Я свернулась клубочком и попыталась забыть, что продрогла. Одеяла мне не выдали. Одеяло и подушку надо было покупать. В тюрьме надо было покупать всё.
На стене, прямо против моих глаз и глаз сотен женщин, лежавших на верхней полке до меня, теснились рисунки и надписи черными чернилами – в основном сердца с заключенными в них инициалами. Еще на цементе было выцарапано слово «Тарзан».
Я закрыла глаза и услышала, как мама говорит: «Выходит, тебе суждено было сесть в тюрьму и разделить камеру с однорукой гватемалкой из племени майя!»
Я знала: хоть мы и привыкли гордиться тем, что по злости и подлости нам нет равных в мире, мама ревет сейчас в три ручья, убиваясь по своей доченьке. И мухи пьют ее слезы.
Вспоминая о доме, я вспомнила про синий пластмассовый ингалятор наркодельца-астматика, так и валяющийся под папайей в зеленой траве. Я могла поручиться, что он проваляется там сто лет.
Я провалилась в сон на весь остаток дня и всю ночь. Меня разбудил рассвет вместе с непривычным звуком – гулом машин. Впервые я просыпалась не под крики птиц. Ливший снаружи дождь превратил цементные стены и пол в стены и пол изо льда.
Ночью Луна накрыла меня одеялом и двумя полотенцами. Эти маленькие проявления доброты переворачивали мне душу. Я в жизни бы не поверила, что кто-то, кто при ограблении со взломом пульнул в ребенка, тюкнул дюжину старушек ради их обручальных колечек или прирезал пару-тройку мужей, способен одолжить мне свитер, угостить меня печеньем или согреть в своих ладонях мою руку.
Вдобавок Луна надела мне на ноги плотные пластиковые пакеты, чтобы я ночью не застудилась.
«Жизнь – сплошное безумие, в ней утопленники могут разгуливать по суше», – говорил Хулио.

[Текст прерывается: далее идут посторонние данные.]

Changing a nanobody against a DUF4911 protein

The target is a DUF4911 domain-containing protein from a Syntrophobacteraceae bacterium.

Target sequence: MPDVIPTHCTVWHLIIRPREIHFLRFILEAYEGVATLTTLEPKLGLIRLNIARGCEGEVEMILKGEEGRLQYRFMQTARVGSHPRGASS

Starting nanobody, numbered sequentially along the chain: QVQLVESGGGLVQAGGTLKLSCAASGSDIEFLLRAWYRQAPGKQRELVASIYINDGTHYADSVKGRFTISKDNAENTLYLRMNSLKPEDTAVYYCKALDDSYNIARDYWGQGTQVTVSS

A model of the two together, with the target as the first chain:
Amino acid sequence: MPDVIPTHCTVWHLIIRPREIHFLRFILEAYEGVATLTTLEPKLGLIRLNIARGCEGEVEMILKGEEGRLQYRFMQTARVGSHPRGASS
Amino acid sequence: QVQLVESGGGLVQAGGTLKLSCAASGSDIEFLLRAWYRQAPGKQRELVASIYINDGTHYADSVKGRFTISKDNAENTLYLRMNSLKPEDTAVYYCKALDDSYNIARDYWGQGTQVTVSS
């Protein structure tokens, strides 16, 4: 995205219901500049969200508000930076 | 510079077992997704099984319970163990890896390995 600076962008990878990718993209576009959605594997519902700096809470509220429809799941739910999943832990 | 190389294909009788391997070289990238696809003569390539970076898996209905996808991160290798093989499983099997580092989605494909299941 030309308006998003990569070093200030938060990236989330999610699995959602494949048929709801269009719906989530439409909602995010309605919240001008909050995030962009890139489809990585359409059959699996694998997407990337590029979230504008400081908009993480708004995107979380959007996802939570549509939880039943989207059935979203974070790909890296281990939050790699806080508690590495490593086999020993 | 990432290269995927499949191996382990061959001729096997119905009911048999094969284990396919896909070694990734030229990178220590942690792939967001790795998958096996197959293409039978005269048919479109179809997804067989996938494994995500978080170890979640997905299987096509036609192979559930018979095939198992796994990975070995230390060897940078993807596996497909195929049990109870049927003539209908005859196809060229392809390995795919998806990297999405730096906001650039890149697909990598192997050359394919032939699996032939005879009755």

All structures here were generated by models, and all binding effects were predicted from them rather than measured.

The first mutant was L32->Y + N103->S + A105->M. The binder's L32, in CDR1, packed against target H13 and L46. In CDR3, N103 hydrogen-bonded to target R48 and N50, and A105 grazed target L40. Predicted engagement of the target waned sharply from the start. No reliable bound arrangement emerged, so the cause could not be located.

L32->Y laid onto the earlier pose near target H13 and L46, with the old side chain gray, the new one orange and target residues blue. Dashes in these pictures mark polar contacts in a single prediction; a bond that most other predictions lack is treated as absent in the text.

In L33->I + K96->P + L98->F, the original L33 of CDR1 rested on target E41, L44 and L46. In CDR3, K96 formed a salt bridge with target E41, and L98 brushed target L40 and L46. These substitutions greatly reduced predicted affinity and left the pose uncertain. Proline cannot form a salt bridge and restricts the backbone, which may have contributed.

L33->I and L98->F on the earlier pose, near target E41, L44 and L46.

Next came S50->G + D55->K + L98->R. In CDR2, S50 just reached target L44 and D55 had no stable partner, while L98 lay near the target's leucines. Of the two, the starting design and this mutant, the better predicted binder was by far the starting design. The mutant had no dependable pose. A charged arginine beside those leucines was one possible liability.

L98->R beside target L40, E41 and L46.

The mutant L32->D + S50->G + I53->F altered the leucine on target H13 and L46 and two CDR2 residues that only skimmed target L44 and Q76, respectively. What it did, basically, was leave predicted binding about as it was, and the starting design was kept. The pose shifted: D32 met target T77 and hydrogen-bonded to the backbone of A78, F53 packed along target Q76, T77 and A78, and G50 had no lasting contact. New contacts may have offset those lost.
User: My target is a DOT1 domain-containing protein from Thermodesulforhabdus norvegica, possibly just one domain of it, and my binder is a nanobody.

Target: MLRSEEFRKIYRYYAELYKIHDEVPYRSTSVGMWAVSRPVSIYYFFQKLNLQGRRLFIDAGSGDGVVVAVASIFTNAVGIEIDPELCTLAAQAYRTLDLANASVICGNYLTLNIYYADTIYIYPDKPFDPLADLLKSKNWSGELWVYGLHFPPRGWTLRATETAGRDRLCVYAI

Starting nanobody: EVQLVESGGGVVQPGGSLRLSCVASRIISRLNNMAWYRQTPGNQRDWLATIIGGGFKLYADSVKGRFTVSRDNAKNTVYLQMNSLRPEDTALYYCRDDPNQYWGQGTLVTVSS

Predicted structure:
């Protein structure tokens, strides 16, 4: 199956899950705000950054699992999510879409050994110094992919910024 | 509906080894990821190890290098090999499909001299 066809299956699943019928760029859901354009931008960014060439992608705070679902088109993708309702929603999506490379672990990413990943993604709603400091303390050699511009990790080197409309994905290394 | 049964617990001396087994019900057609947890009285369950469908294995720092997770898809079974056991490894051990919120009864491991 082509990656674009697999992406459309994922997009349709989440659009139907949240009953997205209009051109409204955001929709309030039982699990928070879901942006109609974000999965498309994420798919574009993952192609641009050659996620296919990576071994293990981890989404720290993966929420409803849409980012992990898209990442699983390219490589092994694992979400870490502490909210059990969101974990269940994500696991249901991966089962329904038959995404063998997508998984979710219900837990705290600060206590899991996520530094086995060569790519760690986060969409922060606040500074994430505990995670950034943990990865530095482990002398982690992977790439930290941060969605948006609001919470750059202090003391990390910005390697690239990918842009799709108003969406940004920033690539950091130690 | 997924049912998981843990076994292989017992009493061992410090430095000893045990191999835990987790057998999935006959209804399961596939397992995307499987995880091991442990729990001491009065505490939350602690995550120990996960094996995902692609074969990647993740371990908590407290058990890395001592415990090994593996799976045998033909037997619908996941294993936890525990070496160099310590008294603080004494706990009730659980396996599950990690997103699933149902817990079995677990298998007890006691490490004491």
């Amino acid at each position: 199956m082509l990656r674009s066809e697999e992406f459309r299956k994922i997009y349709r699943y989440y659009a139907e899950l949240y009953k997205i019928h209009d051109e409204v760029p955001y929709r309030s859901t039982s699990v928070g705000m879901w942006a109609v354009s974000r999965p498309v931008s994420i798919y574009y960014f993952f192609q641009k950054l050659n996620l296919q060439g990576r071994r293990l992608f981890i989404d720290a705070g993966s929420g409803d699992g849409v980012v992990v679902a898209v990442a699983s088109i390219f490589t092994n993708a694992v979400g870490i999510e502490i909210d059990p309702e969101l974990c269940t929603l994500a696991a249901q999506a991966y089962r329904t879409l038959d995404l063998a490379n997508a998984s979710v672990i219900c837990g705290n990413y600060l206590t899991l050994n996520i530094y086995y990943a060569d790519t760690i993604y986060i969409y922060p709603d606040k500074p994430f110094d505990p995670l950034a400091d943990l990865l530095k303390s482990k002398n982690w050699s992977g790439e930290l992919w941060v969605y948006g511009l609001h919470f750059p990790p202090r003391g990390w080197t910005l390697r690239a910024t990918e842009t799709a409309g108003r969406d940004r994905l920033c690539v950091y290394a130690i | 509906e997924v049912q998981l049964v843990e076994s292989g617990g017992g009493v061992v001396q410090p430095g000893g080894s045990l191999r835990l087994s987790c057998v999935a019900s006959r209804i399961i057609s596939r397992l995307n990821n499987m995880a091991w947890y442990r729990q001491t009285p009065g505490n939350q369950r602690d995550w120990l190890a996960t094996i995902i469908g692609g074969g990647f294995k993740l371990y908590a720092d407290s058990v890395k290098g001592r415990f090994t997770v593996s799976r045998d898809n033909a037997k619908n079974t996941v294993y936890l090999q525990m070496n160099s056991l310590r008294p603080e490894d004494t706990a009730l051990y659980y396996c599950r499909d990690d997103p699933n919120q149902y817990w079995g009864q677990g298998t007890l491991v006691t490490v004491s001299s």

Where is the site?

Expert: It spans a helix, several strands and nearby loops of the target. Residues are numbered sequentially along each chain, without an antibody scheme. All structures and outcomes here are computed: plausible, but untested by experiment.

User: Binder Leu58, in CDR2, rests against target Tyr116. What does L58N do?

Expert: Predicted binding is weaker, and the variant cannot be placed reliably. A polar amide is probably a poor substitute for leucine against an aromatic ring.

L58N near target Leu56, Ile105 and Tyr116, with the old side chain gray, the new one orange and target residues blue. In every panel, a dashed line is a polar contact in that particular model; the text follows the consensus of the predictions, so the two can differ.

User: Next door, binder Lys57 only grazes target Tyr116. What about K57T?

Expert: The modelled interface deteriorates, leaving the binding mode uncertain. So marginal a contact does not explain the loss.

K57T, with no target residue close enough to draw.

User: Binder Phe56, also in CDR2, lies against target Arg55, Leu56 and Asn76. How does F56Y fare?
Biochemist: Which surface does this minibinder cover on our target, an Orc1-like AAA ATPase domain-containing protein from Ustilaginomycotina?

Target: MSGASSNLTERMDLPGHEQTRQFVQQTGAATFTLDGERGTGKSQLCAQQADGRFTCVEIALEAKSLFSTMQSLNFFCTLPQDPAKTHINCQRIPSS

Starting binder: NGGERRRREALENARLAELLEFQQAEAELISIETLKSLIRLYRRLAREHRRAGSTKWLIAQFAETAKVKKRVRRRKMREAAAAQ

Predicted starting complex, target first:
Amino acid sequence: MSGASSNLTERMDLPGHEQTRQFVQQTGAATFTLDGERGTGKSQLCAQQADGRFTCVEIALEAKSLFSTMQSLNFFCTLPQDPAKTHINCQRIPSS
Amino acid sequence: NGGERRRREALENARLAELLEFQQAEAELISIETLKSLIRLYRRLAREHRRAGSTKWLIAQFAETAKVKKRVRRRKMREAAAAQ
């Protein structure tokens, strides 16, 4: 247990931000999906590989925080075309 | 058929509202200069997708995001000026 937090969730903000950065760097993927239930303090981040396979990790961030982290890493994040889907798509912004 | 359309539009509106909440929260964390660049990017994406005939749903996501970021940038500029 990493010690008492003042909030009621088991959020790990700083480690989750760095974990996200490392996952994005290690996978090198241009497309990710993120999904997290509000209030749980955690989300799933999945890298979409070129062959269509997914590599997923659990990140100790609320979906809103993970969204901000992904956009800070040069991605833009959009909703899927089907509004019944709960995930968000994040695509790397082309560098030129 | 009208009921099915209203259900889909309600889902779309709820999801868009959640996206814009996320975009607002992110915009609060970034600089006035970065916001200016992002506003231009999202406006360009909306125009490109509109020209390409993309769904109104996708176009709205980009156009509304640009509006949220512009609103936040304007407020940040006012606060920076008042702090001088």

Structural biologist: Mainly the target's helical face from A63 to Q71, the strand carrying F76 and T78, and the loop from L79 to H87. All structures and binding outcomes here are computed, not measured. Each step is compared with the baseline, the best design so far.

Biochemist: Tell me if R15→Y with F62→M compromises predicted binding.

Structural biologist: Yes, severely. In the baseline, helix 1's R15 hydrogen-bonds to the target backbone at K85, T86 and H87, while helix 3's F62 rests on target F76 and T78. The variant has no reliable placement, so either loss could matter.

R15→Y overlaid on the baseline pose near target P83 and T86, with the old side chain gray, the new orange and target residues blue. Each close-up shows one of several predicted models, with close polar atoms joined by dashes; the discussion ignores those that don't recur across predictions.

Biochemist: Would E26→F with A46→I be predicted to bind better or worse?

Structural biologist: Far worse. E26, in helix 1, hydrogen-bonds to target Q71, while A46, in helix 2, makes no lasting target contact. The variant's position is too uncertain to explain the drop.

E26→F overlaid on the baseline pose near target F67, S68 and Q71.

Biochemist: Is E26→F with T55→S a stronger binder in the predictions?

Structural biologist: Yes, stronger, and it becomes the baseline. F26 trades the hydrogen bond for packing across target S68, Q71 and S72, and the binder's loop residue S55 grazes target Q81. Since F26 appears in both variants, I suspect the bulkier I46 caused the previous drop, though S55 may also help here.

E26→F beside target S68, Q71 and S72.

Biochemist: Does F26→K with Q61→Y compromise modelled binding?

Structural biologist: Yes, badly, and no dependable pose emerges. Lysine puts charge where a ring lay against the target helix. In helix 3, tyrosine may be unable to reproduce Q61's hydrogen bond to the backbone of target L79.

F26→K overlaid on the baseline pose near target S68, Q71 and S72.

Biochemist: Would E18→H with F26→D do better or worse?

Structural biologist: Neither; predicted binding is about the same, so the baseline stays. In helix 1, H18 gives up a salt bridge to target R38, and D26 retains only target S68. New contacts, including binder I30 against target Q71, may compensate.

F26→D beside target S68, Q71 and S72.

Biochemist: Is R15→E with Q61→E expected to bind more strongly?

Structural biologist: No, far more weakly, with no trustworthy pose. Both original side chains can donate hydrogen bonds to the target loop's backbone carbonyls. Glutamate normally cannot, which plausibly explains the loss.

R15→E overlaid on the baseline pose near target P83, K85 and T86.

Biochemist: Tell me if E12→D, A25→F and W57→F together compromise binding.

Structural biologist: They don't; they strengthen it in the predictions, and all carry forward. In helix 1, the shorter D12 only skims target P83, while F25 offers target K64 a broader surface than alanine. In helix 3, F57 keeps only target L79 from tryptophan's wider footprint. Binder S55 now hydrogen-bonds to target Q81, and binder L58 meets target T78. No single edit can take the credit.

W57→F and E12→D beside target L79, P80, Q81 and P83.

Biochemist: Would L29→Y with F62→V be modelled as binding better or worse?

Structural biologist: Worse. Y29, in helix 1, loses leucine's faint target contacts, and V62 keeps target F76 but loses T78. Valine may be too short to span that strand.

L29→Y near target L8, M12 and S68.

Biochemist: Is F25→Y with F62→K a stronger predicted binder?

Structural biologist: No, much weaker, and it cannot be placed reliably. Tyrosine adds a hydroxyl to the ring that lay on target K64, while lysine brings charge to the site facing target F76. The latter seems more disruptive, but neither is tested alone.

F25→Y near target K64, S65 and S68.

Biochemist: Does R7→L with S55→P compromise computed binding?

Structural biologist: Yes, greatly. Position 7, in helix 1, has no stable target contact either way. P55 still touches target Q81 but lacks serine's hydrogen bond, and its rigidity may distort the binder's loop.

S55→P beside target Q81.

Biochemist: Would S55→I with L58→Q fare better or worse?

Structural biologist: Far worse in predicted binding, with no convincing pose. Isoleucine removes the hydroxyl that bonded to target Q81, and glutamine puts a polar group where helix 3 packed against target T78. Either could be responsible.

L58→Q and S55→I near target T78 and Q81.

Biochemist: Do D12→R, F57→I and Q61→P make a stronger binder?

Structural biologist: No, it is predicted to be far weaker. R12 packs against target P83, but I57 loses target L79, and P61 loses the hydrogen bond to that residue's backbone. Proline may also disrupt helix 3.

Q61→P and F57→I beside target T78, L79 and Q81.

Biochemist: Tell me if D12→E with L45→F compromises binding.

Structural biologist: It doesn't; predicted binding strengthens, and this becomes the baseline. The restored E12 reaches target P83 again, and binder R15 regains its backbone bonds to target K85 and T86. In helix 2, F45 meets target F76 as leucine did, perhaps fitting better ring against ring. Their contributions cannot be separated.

Теперь я убедилась в его правоте. Мне хватило одного дня, чтобы сообразить, что сидеть в тюрьме – все равно что носить платье наизнанку, кофту сикось-накось или туфлю не на той ноге. Моя кожа втянулась внутрь, а все жилы и кости вывернулись наружу. «Только бы ни с кем не столкнуться», – думала я.
– Я была привязана к поезду, иммигрантскому по-езду,[9] который ходит с юга Мексики к границе США, привязана синей синтетической бельевой веревкой, – сказала Луна.
Мне представилось, как кровь разгоняется вниз по венам ее левой руки и застопоривается в короткой культе, похожей на сучок, неудачно спиленный тупой пилой.
Я сразу поняла, о чем говорит Луна, так как от Хулио знала, что в Мексике есть две разделяющие людей границы: горизонтальная – между США и Мексикой – и вертикальная – та, что идет через Мексику из Центральной Америки в Соединенные Штаты. На поезд от Центральной Америки до Штатов садятся в основном мужчины. Это намного дешевле. Женщины предпочитают автобус – так безопаснее. Хулио, по обычаю, называл поезд «Зверюгой».